= WHAT IS BEING ASKED =
Exactly as they appear below, repeat the lines from the one with "N17->Q with target W19, M54 and R58." through the one with "Problem: Does G63->D", and no others.
[DATASET Boundary: Start]
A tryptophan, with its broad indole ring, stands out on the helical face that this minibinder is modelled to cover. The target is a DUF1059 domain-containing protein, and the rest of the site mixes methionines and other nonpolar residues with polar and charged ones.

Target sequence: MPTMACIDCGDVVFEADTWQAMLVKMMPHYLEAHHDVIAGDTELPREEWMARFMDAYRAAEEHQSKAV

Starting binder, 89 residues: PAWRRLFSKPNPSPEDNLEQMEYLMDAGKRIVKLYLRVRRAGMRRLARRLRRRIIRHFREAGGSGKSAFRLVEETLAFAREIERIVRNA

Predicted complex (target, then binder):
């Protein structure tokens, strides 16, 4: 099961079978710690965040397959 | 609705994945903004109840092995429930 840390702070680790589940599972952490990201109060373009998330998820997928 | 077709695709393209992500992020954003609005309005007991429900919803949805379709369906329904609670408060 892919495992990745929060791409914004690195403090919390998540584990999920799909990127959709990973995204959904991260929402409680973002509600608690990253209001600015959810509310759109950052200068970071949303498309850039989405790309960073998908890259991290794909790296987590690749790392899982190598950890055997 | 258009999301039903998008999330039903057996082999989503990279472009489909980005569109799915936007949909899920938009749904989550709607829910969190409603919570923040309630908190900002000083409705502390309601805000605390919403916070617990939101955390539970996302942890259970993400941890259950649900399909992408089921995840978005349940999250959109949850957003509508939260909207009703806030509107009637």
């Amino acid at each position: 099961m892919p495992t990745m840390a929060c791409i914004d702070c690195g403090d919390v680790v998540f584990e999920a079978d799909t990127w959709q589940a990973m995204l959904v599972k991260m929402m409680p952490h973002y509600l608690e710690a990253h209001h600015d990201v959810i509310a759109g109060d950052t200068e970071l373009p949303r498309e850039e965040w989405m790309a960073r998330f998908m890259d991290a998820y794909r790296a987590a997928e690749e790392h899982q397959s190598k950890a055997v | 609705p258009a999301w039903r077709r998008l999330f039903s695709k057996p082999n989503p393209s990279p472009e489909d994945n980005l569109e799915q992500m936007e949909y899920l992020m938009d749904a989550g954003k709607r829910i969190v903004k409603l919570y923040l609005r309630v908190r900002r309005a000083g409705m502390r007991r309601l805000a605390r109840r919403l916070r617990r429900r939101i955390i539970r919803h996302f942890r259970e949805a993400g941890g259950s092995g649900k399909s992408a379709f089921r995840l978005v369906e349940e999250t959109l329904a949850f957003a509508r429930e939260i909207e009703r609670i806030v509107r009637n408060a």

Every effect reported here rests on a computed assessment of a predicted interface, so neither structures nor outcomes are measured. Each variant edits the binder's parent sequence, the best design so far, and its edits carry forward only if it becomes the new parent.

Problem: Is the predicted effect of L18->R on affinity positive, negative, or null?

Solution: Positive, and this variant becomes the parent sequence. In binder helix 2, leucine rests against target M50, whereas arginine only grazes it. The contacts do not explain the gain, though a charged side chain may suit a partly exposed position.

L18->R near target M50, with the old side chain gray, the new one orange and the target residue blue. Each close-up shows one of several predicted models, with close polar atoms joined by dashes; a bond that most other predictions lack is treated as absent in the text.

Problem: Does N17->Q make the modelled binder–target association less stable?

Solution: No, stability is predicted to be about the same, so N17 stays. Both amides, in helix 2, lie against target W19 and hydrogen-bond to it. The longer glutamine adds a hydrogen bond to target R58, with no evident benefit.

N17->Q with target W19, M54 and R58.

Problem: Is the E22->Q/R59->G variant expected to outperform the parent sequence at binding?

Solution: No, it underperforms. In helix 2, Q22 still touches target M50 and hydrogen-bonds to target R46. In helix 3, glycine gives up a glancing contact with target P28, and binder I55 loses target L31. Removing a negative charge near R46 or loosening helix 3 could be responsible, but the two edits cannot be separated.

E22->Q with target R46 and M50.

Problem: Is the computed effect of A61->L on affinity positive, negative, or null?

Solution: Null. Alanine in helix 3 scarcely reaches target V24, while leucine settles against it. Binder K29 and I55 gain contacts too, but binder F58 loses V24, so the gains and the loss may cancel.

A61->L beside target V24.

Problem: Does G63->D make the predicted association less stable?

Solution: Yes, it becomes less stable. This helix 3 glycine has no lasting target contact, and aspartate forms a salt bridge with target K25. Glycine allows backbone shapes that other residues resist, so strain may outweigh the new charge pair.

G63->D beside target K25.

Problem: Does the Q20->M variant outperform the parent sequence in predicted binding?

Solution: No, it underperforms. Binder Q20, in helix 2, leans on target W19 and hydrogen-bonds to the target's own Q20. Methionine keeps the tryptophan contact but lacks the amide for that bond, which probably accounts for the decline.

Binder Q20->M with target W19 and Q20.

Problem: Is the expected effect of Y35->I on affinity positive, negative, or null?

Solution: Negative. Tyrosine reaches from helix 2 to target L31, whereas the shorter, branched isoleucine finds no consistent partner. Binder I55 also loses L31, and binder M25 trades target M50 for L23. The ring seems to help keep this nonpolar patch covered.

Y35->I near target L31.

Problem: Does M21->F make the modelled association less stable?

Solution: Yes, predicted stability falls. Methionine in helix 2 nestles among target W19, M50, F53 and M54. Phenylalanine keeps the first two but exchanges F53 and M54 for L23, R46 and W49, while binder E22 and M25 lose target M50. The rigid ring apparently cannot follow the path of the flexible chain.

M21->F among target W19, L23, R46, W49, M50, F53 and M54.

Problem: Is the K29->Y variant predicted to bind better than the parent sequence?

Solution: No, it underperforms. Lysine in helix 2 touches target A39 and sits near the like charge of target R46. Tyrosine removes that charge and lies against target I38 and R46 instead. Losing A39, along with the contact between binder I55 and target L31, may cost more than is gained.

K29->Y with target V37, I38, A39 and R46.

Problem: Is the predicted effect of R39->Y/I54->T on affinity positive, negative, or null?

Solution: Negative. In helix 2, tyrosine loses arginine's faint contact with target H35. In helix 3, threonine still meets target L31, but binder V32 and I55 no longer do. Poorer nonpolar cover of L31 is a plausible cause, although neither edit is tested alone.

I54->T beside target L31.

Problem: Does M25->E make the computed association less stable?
[DATASET Boundary: End]
= OUTPUT FOR THIS EXERCISE =
N17->Q with target W19, M54 and R58.

Problem: Is the E22->Q/R59->G variant expected to outperform the parent sequence at binding?

Solution: No, it underperforms. In helix 2, Q22 still touches target M50 and hydrogen-bonds to target R46. In helix 3, glycine gives up a glancing contact with target P28, and binder I55 loses target L31. Removing a negative charge near R46 or loosening helix 3 could be responsible, but the two edits cannot be separated.

E22->Q with target R46 and M50.

Problem: Is the computed effect of A61->L on affinity positive, negative, or null?

Solution: Null. Alanine in helix 3 scarcely reaches target V24, while leucine settles against it. Binder K29 and I55 gain contacts too, but binder F58 loses V24, so the gains and the loss may cancel.

A61->L beside target V24.

Problem: Does G63->D make the predicted association less stable?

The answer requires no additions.